* _Dataset extract_:
● ● ● ●

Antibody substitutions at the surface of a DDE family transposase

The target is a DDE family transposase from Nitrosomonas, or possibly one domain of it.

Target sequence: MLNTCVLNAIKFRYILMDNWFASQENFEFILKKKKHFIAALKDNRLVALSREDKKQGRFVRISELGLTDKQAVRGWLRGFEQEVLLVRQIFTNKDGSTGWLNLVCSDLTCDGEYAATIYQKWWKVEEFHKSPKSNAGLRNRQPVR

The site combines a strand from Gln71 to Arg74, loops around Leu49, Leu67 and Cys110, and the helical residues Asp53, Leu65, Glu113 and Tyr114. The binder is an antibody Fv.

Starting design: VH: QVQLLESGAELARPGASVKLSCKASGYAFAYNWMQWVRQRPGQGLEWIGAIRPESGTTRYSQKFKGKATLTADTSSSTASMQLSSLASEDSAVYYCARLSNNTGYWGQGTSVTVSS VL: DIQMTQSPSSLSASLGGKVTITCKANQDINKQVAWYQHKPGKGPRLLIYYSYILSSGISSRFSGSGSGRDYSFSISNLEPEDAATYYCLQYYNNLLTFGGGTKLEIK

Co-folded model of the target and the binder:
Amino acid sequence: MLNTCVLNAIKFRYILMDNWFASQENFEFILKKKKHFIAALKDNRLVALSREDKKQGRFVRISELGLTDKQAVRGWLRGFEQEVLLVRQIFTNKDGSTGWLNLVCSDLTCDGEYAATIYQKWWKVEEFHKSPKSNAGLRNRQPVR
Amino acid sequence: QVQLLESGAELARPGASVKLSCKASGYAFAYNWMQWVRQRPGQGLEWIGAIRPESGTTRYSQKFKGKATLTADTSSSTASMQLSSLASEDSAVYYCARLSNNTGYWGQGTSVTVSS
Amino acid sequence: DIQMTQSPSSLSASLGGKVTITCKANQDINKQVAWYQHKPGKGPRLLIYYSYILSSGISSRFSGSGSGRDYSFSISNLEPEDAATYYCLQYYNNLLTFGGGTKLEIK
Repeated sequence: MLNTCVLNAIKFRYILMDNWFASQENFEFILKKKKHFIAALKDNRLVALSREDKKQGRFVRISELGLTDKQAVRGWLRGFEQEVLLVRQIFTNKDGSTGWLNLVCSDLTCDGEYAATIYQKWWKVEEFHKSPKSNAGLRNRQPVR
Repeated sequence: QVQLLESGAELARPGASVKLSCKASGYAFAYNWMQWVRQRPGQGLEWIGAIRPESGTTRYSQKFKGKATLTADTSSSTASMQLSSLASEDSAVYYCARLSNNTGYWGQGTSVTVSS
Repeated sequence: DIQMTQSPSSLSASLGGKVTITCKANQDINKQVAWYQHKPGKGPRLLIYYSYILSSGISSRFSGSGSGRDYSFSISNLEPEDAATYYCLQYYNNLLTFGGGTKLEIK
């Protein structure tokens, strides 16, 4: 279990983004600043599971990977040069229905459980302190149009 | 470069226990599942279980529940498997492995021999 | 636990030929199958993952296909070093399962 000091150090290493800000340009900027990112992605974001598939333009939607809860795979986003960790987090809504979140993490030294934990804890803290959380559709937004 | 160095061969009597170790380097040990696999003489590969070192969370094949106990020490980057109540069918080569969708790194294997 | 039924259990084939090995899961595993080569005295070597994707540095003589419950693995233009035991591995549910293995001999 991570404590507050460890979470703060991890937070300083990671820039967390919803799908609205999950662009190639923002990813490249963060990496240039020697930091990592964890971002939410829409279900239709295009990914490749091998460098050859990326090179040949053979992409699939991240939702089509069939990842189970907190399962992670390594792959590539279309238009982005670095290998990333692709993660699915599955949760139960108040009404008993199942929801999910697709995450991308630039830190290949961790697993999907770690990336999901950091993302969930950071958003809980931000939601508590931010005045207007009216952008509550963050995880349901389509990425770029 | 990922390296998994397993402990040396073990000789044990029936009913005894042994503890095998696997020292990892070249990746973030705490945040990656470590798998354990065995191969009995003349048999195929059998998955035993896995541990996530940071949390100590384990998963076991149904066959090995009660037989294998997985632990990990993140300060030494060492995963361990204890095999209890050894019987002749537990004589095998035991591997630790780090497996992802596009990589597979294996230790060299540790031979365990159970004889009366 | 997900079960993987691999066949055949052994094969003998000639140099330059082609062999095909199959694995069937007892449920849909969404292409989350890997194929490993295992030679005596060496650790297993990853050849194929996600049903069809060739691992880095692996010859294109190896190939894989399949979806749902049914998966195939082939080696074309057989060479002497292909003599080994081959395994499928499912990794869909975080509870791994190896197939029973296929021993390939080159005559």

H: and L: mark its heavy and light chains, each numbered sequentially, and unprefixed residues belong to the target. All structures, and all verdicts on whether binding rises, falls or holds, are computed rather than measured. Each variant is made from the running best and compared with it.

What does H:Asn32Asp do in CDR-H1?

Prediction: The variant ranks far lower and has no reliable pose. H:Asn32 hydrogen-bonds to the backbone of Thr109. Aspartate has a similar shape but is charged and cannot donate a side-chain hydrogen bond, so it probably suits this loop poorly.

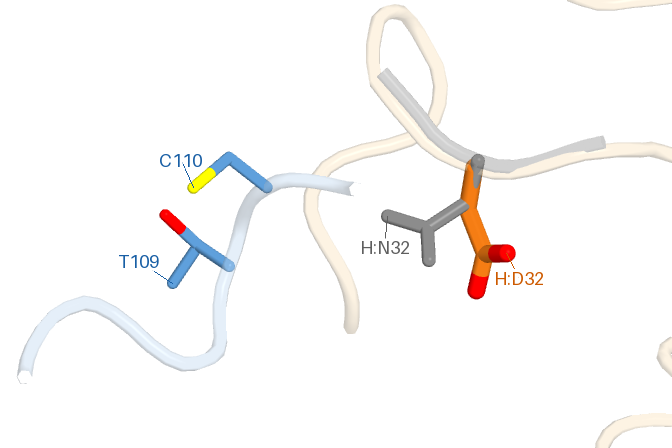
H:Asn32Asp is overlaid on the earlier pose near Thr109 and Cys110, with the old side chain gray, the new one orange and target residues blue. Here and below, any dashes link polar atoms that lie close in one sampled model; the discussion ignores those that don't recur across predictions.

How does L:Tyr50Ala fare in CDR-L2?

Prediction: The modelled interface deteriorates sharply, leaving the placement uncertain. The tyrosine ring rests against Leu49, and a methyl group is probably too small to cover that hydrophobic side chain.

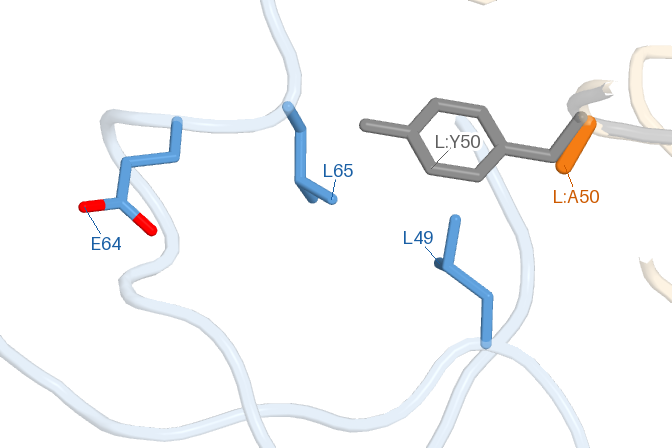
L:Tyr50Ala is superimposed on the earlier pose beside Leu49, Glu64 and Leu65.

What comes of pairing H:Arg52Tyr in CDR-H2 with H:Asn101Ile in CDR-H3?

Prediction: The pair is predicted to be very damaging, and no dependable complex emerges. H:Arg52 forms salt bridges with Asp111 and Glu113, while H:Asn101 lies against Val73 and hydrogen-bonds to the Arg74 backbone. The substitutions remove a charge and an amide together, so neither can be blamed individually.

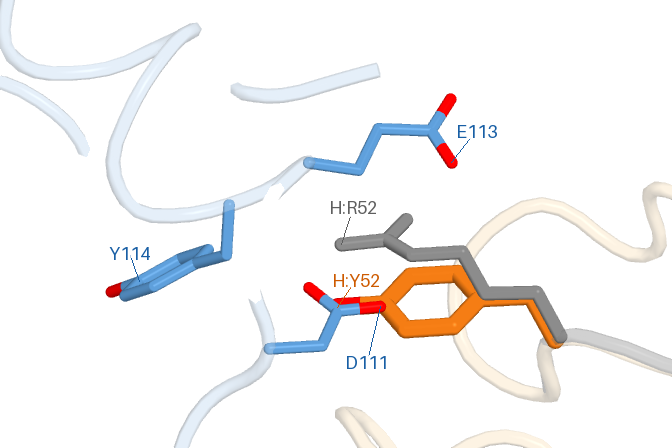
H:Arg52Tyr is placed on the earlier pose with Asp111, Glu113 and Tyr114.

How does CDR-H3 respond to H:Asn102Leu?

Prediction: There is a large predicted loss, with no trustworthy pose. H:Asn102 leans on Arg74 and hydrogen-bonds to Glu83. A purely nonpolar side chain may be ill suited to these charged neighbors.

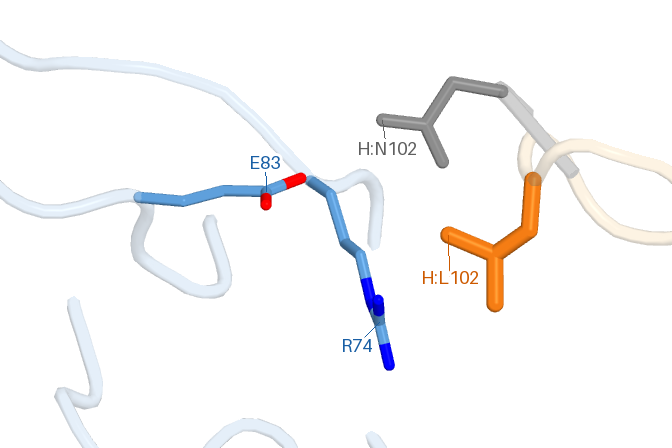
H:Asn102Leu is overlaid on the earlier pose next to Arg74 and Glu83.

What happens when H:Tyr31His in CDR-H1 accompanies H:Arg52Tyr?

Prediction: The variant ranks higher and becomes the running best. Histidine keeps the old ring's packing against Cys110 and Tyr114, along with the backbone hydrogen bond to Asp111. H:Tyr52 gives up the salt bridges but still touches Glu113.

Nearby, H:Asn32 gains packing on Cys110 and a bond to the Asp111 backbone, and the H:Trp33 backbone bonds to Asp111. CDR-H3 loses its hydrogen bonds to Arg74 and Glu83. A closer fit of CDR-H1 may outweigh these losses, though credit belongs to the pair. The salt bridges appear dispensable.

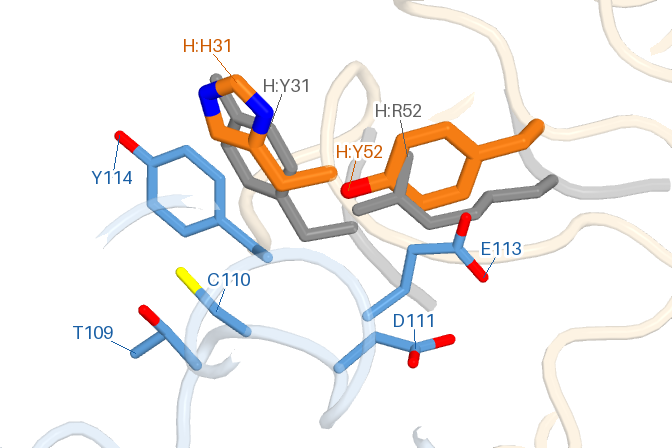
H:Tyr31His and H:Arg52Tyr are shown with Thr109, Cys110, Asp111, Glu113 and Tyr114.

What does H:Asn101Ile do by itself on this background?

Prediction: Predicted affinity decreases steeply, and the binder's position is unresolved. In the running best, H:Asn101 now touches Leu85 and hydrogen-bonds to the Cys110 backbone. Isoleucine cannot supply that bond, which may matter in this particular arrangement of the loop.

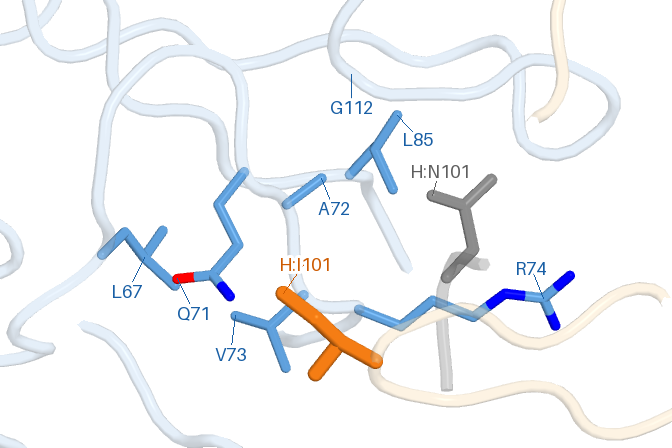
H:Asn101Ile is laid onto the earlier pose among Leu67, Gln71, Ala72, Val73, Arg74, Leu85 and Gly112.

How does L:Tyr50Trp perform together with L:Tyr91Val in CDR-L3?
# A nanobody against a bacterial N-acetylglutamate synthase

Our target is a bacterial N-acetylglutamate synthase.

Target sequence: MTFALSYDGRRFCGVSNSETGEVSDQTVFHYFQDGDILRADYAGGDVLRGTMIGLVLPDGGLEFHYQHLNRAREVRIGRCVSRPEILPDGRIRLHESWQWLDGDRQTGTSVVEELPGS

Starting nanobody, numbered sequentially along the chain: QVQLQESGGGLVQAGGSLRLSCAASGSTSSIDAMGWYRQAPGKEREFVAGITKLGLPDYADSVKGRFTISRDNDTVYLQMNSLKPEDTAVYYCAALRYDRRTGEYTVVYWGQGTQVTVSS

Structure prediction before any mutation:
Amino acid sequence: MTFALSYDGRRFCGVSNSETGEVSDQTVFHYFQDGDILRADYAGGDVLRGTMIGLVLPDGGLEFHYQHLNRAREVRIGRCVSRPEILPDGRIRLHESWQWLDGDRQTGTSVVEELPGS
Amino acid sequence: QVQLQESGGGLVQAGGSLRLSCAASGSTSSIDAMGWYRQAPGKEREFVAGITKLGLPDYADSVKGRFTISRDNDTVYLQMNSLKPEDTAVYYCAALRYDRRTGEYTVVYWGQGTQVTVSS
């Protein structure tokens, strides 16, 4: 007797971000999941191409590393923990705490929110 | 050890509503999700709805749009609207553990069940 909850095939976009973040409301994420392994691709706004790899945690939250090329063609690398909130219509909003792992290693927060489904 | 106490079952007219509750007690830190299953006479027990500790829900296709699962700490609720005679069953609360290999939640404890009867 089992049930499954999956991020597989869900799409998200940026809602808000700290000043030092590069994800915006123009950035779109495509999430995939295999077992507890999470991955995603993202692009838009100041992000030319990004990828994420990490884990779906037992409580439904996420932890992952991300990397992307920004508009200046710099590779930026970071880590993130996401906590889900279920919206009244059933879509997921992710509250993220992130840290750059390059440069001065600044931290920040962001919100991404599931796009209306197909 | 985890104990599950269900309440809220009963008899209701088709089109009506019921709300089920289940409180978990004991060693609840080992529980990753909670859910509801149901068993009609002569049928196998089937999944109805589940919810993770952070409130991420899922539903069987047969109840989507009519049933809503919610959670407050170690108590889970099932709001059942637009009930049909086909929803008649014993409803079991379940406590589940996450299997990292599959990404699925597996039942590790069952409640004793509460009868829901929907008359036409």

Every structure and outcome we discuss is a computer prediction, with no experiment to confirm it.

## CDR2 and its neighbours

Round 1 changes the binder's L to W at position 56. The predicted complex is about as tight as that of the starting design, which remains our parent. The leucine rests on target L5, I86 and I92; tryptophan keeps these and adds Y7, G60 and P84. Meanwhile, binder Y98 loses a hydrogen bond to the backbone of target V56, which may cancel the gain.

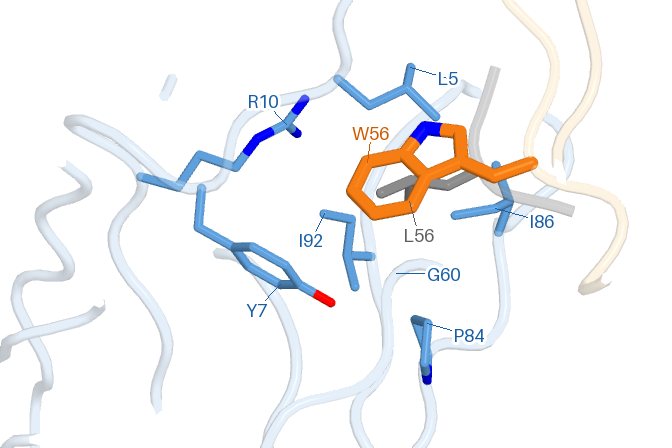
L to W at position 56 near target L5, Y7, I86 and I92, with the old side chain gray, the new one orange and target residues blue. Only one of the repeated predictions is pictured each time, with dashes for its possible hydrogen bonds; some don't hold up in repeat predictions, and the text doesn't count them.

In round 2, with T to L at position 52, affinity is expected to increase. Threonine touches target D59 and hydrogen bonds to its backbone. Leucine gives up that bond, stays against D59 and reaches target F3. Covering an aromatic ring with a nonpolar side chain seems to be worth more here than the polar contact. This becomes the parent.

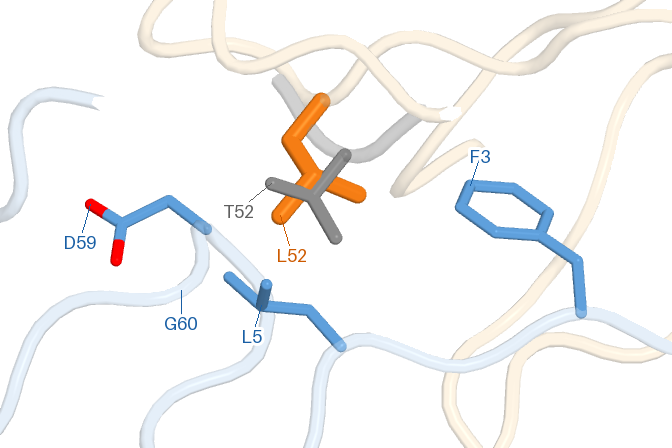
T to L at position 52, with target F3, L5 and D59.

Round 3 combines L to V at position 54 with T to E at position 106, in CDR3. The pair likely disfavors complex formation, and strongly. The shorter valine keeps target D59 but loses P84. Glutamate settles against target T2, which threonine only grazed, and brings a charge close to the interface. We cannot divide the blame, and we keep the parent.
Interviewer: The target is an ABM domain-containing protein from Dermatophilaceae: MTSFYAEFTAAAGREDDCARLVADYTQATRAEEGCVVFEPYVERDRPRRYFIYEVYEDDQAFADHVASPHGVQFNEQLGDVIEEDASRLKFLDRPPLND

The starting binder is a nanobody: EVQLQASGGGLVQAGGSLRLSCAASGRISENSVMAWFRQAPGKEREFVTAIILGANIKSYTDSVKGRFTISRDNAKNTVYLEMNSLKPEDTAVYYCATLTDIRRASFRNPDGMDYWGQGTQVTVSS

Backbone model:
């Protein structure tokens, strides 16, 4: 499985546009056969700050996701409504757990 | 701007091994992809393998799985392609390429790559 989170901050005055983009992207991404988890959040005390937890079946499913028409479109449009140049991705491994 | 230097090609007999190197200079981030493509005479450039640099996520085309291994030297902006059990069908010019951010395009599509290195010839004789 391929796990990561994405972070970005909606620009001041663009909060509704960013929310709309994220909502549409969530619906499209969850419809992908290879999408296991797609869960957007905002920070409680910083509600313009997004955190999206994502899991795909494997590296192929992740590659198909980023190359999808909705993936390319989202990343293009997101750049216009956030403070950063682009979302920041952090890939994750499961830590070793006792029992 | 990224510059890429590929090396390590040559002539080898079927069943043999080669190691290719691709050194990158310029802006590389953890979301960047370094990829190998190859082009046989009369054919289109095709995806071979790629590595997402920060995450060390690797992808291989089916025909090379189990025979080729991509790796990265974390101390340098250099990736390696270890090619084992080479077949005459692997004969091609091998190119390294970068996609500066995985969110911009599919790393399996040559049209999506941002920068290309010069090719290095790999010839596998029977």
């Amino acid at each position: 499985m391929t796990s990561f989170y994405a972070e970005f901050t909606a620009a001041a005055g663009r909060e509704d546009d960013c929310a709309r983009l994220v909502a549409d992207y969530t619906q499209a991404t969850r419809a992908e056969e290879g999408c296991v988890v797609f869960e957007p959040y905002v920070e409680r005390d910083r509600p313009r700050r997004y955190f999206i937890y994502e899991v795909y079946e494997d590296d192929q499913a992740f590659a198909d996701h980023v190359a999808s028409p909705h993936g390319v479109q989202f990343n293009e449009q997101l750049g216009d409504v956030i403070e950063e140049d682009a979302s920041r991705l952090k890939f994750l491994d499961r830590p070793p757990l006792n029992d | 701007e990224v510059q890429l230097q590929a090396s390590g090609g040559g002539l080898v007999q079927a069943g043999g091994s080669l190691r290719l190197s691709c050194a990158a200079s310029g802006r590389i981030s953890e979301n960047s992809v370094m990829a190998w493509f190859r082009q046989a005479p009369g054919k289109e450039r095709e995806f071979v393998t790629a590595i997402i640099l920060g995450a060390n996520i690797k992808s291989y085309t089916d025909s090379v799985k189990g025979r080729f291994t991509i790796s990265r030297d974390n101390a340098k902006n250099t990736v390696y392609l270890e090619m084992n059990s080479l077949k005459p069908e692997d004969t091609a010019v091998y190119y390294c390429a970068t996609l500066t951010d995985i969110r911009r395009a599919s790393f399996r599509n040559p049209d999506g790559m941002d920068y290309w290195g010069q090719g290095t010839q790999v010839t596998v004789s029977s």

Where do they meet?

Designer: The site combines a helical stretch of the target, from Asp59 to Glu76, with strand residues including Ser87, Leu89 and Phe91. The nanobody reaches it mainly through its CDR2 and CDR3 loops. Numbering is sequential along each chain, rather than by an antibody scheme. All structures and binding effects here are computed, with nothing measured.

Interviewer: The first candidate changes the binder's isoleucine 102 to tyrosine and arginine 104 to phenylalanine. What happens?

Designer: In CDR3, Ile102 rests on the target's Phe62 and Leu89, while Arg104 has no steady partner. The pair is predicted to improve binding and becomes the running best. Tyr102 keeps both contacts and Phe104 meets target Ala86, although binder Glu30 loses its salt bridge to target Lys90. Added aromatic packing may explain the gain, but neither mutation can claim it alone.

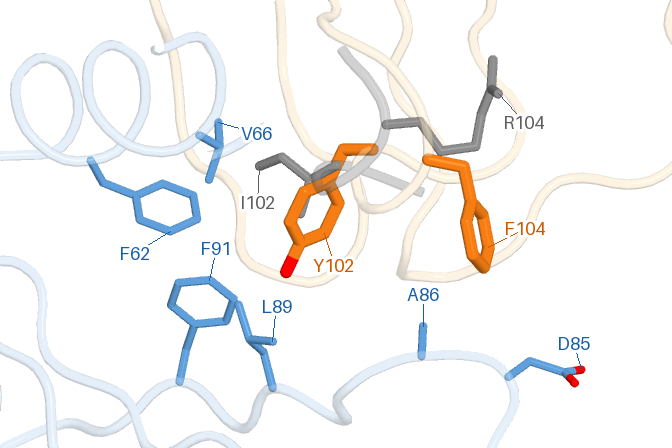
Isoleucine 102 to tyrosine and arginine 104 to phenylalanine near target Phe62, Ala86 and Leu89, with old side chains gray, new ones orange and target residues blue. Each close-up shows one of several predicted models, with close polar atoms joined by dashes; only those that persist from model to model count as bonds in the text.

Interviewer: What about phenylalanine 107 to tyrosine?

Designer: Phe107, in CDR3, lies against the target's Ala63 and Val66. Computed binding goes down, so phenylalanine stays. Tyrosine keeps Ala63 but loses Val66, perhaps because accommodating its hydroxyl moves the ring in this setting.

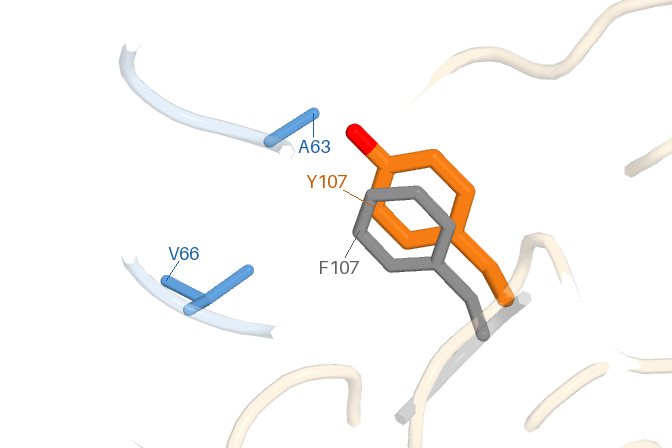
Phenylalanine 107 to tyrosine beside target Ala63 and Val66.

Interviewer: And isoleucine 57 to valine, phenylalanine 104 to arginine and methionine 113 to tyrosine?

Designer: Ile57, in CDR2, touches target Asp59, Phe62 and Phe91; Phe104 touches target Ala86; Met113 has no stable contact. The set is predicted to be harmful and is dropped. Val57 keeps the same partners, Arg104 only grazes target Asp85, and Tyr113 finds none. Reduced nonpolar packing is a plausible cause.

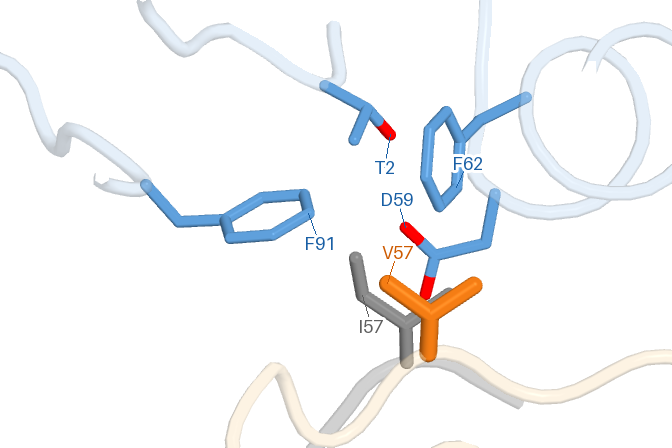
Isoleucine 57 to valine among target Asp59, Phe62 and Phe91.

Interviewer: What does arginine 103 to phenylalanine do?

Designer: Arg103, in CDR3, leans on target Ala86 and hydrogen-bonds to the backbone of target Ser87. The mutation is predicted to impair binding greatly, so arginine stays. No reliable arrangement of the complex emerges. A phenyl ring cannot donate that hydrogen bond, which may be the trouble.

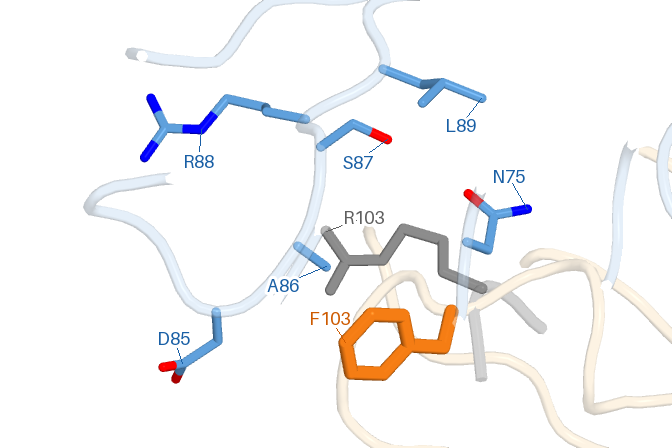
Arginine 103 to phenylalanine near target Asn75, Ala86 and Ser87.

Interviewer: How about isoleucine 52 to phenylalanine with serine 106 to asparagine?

● ● ● ●

* _Problem details_: Once you reach the line containing "The site combines a strand", include it and stop; until then, reproduce each line of the listing from its start exactly.

* _Written solution_:
Antibody substitutions at the surface of a DDE family transposase

The target is a DDE family transposase from Nitrosomonas, or possibly one domain of it.

Target sequence: MLNTCVLNAIKFRYILMDNWFASQENFEFILKKKKHFIAALKDNRLVALSREDKKQGRFVRISELGLTDKQAVRGWLRGFEQEVLLVRQIFTNKDGSTGWLNLVCSDLTCDGEYAATIYQKWWKVEEFHKSPKSNAGLRNRQPVR

The site combines a strand from Gln71 to Arg74, loops around Leu49, Leu67 and Cys110, and the helical residues Asp53, Leu65, Glu113 and Tyr114. The binder is an antibody Fv.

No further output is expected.